The Current Landscape of Data Integrity

Published on: 

LCGC North America

LCGC North America, LCGC North America-01-01-2020, Volume 38, Issue 1
Pages: 58

A look at how data integrity requirements and the focus of data integrity have changed over the past five years.

Ensuring data integrity is currently a significant concern in pharmaceutical laboratories, as regulators have increased their focus on this aspect of compliance. To get a sense of the current landscape, we recently spoke to Monica Cahilly, the president and founder of Green Mountain Quality Assurance, in a podcast interview. Cahilly has more than 25 years of consulting experience, with specialized interest and enthusiasm for data integrity assurance and data governance. She has worked with U.S. and international health authorities and with companies regulated by good manufacturing practice (GMP), good laboratory practice (GLP), and quality system regulations, as well as in university and research settings. An excerpt of our interview appears here. In this segment, we asked how data integrity requirements and the focus of data integrity have changed over the past five years.

The data integrity requirements themselves have actually not changed. They’ve always been the same, as long as the regulations that govern medical devices, finished pharmaceuticals, biopharmaceuticals, and all other commodities regulated by the health authorities such as the U.S. FDA have been in place, because fundamentally in the regulations, data needs to be able to be fully reconstructed and fully evaluated to provide objective evidence of the conduct of scientific work. So the requirements themselves haven’t changed. What has changed, in my experience, is our understanding of how to apply those requirements to the current choices that we’re making it.

A common example is this is that many individuals understood that original records, when the records were paper, needed to be reviewed, and that if someone made a cross out on a paper, the reviewer would also need to look at the cross out, to evaluate if that had an impact on the overall decision making with regard to that data set that was on the piece of paper.

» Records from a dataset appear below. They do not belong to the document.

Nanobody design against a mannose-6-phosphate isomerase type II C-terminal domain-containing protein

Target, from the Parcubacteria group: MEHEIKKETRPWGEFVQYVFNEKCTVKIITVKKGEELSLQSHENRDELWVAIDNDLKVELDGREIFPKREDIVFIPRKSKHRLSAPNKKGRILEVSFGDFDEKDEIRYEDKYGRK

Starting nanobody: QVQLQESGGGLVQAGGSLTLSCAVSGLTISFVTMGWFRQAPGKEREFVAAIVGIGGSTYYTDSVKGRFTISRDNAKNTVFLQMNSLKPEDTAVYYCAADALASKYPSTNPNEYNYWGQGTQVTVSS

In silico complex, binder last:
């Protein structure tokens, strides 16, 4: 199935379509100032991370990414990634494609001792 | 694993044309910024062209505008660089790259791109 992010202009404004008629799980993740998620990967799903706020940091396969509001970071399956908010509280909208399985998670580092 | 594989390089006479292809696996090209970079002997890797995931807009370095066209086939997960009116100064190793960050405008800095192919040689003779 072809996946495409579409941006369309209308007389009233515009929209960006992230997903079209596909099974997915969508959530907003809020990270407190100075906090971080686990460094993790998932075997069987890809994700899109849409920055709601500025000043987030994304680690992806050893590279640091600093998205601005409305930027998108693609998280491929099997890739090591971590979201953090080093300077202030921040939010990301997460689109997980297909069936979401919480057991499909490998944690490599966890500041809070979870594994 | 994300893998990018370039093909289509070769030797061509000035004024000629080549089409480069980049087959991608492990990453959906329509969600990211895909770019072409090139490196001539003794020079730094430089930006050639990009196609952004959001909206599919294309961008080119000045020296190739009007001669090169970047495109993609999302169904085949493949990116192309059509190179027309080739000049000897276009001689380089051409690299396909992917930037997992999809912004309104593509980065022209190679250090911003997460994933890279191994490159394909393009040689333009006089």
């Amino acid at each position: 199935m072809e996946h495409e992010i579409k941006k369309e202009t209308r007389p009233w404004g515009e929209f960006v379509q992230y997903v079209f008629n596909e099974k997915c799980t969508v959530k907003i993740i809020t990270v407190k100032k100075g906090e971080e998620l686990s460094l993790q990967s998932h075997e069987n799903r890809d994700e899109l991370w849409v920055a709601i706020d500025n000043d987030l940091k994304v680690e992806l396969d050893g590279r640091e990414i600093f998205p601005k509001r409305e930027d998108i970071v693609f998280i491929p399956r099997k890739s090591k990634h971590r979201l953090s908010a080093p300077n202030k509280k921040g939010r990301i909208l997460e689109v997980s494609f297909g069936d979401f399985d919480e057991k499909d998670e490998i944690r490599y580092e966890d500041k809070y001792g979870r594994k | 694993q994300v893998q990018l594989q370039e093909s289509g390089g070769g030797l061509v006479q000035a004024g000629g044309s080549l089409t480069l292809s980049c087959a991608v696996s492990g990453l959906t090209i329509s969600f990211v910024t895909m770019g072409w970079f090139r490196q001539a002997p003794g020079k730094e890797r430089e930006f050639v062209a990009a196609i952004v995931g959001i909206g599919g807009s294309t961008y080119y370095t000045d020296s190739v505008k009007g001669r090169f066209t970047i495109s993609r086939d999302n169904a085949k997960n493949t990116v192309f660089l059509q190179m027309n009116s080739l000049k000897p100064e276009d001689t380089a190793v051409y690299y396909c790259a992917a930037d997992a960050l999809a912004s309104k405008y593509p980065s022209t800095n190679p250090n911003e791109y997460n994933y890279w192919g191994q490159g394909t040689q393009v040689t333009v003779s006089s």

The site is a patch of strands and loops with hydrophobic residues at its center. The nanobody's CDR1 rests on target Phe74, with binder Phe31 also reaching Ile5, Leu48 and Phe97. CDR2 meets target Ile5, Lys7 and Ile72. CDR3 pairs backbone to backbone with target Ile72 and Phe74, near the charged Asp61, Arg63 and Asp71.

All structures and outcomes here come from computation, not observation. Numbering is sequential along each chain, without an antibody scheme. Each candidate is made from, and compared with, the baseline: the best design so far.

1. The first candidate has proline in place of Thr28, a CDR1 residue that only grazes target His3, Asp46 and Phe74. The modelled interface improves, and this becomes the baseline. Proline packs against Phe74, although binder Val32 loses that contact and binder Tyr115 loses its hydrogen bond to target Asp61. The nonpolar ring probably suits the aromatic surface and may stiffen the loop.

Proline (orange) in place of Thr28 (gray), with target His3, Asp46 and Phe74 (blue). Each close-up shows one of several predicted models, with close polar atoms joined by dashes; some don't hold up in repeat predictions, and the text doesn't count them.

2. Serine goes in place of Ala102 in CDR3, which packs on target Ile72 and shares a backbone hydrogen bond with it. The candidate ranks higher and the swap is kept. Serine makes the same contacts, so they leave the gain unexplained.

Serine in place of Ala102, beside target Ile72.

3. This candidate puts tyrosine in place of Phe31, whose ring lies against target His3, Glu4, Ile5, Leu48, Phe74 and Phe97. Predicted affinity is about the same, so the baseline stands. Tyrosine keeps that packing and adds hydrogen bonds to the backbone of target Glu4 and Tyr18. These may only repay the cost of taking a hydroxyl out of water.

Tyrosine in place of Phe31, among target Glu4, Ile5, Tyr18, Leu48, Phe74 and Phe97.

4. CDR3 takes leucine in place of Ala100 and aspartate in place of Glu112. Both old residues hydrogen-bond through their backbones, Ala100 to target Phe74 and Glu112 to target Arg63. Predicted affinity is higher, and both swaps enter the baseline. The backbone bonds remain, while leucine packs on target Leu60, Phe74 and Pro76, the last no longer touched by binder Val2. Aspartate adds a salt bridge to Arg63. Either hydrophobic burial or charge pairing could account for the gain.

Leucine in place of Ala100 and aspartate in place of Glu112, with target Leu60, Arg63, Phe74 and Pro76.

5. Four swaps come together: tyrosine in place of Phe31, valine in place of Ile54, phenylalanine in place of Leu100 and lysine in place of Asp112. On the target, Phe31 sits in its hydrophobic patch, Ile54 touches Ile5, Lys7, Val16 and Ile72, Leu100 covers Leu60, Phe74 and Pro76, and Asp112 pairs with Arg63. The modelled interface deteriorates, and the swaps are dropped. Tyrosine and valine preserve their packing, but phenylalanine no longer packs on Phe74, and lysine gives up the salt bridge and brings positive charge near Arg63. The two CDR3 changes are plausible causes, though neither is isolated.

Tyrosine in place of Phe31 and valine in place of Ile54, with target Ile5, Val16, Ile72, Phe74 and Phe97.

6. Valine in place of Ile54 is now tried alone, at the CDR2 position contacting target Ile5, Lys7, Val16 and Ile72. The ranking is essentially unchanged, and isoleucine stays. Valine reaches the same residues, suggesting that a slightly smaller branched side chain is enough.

What was not well understood is that when computers were implemented in the digital experience platform (DXP) regulated industry, as far back as the 1970s and 1980s, those computerized systems, even the less sophisticated ones, generate electronic data sets that are, in fact, the original records.

Equally not well understood is that those original records that are electronic need the same requirements that have historically applied to paper, which is that they need to be retained in a manner that is complete. They need to be subject to review by a second person, because that second person is looking at what the person who generated the data did in the electronic system. Then the reviewer also needs to be able to look at the crossed-out text in the electronic data sets, which many computer system developers refer to as computer generated audit trails, that help reconstruct who did what, when, and why.

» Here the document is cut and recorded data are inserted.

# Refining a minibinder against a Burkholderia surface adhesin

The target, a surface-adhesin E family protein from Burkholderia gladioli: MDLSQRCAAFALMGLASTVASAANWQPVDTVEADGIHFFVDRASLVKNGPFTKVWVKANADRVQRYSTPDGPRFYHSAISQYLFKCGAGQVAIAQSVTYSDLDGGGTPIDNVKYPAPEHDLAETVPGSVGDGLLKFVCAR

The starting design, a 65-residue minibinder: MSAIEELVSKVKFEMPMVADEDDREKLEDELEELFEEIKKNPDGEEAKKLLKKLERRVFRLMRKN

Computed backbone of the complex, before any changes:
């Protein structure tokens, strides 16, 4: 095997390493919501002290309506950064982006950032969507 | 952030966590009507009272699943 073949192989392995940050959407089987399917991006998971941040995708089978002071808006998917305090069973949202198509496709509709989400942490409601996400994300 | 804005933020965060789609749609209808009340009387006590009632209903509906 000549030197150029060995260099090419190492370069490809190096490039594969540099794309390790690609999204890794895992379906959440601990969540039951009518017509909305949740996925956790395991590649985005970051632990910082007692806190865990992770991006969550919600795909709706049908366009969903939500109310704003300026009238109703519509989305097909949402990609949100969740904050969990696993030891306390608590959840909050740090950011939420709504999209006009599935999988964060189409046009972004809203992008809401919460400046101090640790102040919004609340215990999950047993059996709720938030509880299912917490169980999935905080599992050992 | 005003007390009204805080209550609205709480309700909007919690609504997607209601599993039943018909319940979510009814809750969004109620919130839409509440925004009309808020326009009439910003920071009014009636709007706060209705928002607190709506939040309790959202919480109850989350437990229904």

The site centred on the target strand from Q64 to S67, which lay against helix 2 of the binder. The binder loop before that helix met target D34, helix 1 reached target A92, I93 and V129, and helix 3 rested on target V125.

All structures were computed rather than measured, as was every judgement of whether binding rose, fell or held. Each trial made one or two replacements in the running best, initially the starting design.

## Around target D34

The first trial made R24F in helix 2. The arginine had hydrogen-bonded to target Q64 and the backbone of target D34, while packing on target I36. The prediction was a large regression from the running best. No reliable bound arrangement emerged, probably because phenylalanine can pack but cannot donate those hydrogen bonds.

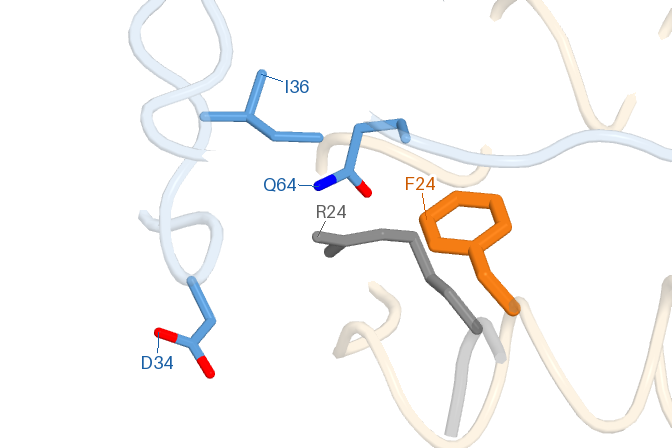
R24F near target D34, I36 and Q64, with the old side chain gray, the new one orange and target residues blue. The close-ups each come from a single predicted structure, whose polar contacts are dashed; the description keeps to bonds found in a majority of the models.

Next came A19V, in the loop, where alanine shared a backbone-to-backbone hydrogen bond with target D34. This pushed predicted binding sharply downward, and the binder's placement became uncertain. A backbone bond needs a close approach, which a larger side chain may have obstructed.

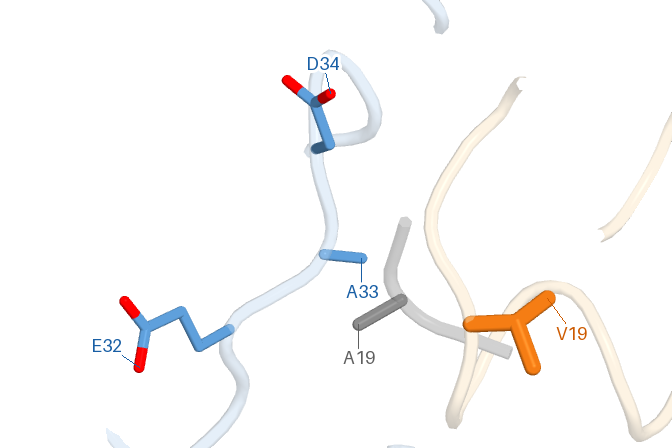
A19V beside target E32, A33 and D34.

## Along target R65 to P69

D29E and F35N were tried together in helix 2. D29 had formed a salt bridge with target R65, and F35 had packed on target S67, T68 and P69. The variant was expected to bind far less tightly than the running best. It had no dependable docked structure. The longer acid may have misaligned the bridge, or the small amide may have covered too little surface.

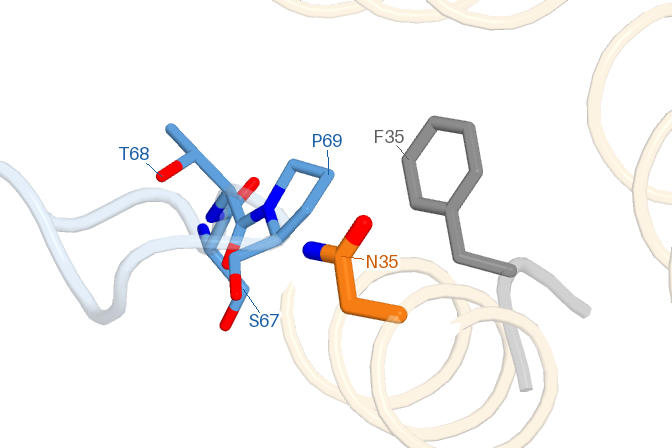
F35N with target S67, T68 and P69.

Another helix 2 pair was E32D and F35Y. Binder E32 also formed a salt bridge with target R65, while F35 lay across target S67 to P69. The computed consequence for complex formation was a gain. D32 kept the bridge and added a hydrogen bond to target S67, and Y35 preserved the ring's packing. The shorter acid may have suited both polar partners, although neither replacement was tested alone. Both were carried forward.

I think the majority of the focus currently on data integrity has to do what I refer to as “blind spots,” where we made a choice, but our control strategy was outdated and didn’t really help us govern the choice that we were making. So, we’re trying to catch up and undo these blind spots, so that we can gain some of the efficiency and effectiveness with regard to the choices that we’re making, such as the use of computerized systems, but also so that, at the end of the day, the most important thing is, obviously, our patients on the receiving end of what we do. We want to be able to make better and better decisions, because those affect our patients.

One of the most curious questions that I get with regard to data integrity is “Can you give me a checklist? Just give me a checklist, and if I fill it out, I will know everything I need to know about data integrity.” While that question, I believe, is coming from a good place, it reflects a lack of understanding about the nature of data integrity and data integrity requirements, because to understand data integrity, I think you have think in a holistic way. You have to think using quality risk management principles, you have to think using critical thinking skills, and you really have to say, “I need to take my existing quality systems and my processes and control strategy, and I have to update and modernize them to make these requirements integral to everything that I do that is currently governed by my existing quality system.”

So asking to be given a checklist for data integrity is equivalent to saying, “just give me a checklist for GMP, and if I fill it all out at the end of that process, I’ll be GMP compliant.” Anyone who’s an experienced professional in any of the “Good Practice” (GxP) regulated industries knows that you can’t just get a checklist and at the end of that process understand what to do. Data integrity is a similar concept because it has many moving parts, and it requires a holistic quality risk management approach.

This interview has been lightly edited for style and space.